Directions: Give the listing again, word for word, and let no picture into it.

Data section:

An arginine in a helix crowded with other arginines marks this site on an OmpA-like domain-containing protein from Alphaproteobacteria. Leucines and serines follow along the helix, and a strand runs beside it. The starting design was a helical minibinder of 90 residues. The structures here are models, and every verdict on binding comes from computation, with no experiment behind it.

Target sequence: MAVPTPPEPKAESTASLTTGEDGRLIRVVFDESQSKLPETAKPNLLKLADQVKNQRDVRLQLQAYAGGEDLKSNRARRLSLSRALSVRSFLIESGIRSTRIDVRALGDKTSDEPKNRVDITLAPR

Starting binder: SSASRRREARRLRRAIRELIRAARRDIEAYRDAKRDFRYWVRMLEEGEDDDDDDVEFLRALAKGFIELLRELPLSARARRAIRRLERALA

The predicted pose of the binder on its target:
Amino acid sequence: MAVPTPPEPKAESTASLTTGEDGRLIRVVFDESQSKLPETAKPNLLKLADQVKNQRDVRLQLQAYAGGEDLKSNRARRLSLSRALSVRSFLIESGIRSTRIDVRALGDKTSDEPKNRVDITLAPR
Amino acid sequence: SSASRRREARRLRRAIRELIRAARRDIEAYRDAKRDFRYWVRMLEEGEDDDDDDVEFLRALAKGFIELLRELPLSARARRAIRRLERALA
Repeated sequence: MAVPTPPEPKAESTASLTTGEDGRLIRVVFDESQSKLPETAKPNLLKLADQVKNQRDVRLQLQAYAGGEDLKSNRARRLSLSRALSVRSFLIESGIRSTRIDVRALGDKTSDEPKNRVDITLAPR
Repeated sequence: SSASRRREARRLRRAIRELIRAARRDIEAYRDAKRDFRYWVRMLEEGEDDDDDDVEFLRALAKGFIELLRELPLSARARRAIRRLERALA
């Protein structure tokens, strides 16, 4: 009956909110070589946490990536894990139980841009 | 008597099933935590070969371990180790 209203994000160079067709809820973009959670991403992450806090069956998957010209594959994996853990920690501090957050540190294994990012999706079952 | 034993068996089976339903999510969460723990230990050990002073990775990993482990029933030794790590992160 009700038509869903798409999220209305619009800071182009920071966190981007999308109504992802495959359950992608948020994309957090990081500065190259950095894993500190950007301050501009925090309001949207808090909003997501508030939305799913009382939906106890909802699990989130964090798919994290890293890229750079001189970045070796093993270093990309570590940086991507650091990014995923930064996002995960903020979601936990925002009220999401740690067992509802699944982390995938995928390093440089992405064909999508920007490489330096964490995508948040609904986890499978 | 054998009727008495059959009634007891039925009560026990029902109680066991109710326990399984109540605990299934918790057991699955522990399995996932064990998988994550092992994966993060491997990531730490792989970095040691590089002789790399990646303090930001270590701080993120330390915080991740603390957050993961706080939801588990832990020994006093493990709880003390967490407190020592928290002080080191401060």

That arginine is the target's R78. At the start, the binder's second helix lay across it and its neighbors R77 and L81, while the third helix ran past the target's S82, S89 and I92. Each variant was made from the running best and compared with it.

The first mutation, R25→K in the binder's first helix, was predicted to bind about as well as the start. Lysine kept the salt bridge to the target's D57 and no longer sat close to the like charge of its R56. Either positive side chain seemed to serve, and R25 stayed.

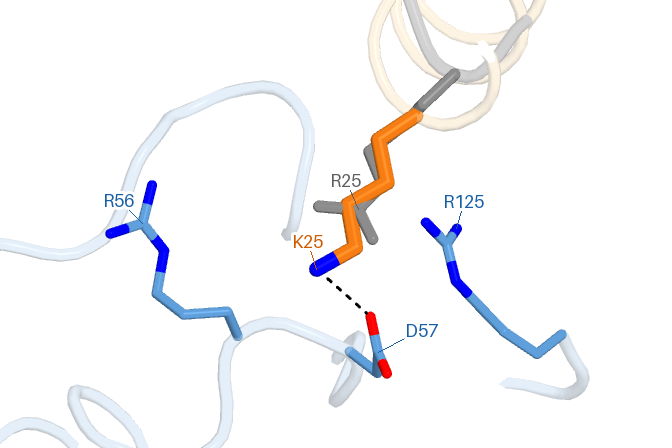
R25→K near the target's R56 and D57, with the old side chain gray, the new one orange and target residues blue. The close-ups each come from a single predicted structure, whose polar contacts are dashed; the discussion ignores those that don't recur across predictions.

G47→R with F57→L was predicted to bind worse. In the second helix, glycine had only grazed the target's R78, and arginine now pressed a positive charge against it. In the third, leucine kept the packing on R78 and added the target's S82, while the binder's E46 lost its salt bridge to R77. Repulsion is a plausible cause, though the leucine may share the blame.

Result for this exercise:
An arginine in a helix crowded with other arginines marks this site on an OmpA-like domain-containing protein from Alphaproteobacteria. Leucines and serines follow along the helix, and a strand runs beside it. The starting design was a helical minibinder of 90 residues. The structures here are models, and every verdict on binding comes from computation, with no experiment behind it.

Target sequence: MAVPTPPEPKAESTASLTTGEDGRLIRVVFDESQSKLPETAKPNLLKLADQVKNQRDVRLQLQAYAGGEDLKSNRARRLSLSRALSVRSFLIESGIRSTRIDVRALGDKTSDEPKNRVDITLAPR

Starting binder: SSASRRREARRLRRAIRELIRAARRDIEAYRDAKRDFRYWVRMLEEGEDDDDDDVEFLRALAKGFIELLRELPLSARARRAIRRLERALA

The predicted pose of the binder on its target:
Amino acid sequence: MAVPTPPEPKAESTASLTTGEDGRLIRVVFDESQSKLPETAKPNLLKLADQVKNQRDVRLQLQAYAGGEDLKSNRARRLSLSRALSVRSFLIESGIRSTRIDVRALGDKTSDEPKNRVDITLAPR
Amino acid sequence: SSASRRREARRLRRAIRELIRAARRDIEAYRDAKRDFRYWVRMLEEGEDDDDDDVEFLRALAKGFIELLRELPLSARARRAIRRLERALA
Repeated sequence: MAVPTPPEPKAESTASLTTGEDGRLIRVVFDESQSKLPETAKPNLLKLADQVKNQRDVRLQLQAYAGGEDLKSNRARRLSLSRALSVRSFLIESGIRSTRIDVRALGDKTSDEPKNRVDITLAPR
Repeated sequence: SSASRRREARRLRRAIRELIRAARRDIEAYRDAKRDFRYWVRMLEEGEDDDDDDVEFLRALAKGFIELLRELPLSARARRAIRRLERALA
């Protein structure tokens, strides 16, 4: 009956909110070589946490990536894990139980841009 | 008597099933935590070969371990180790 209203994000160079067709809820973009959670991403992450806090069956998957010209594959994996853990920690501090957050540190294994990012999706079952 | 034993068996089976339903999510969460723990230990050990002073990775990993482990029933030794790590992160 009700038509869903798409999220209305619009800071182009920071966190981007999308109504992802495959359950992608948020994309957090990081500065190259950095894993500190950007301050501009925090309001949207808090909003997501508030939305799913009382939906106890909802699990989130964090798919994290890293890229750079001189970045070796093993270093990309570590940086991507650091990014995923930064996002995960903020979601936990925002009220999401740690067992509802699944982390995938995928390093440089992405064909999508920007490489330096964490995508948040609904986890499978 | 054998009727008495059959009634007891039925009560026990029902109680066991109710326990399984109540605990299934918790057991699955522990399995996932064990998988994550092992994966993060491997990531730490792989970095040691590089002789790399990646303090930001270590701080993120330390915080991740603390957050993961706080939801588990832990020994006093493990709880003390967490407190020592928290002080080191401060």

That arginine is the target's R78. At the start, the binder's second helix lay across it and its neighbors R77 and L81, while the third helix ran past the target's S82, S89 and I92. Each variant was made from the running best and compared with it.

The first mutation, R25→K in the binder's first helix, was predicted to bind about as well as the start. Lysine kept the salt bridge to the target's D57 and no longer sat close to the like charge of its R56. Either positive side chain seemed to serve, and R25 stayed.

R25→K near the target's R56 and D57, with the old side chain gray, the new one orange and target residues blue. The close-ups each come from a single predicted structure, whose polar contacts are dashed; the discussion ignores those that don't recur across predictions.

G47→R with F57→L was predicted to bind worse. In the second helix, glycine had only grazed the target's R78, and arginine now pressed a positive charge against it. In the third, leucine kept the packing on R78 and added the target's S82, while the binder's E46 lost its salt bridge to R77. Repulsion is a plausible cause, though the leucine may share the blame.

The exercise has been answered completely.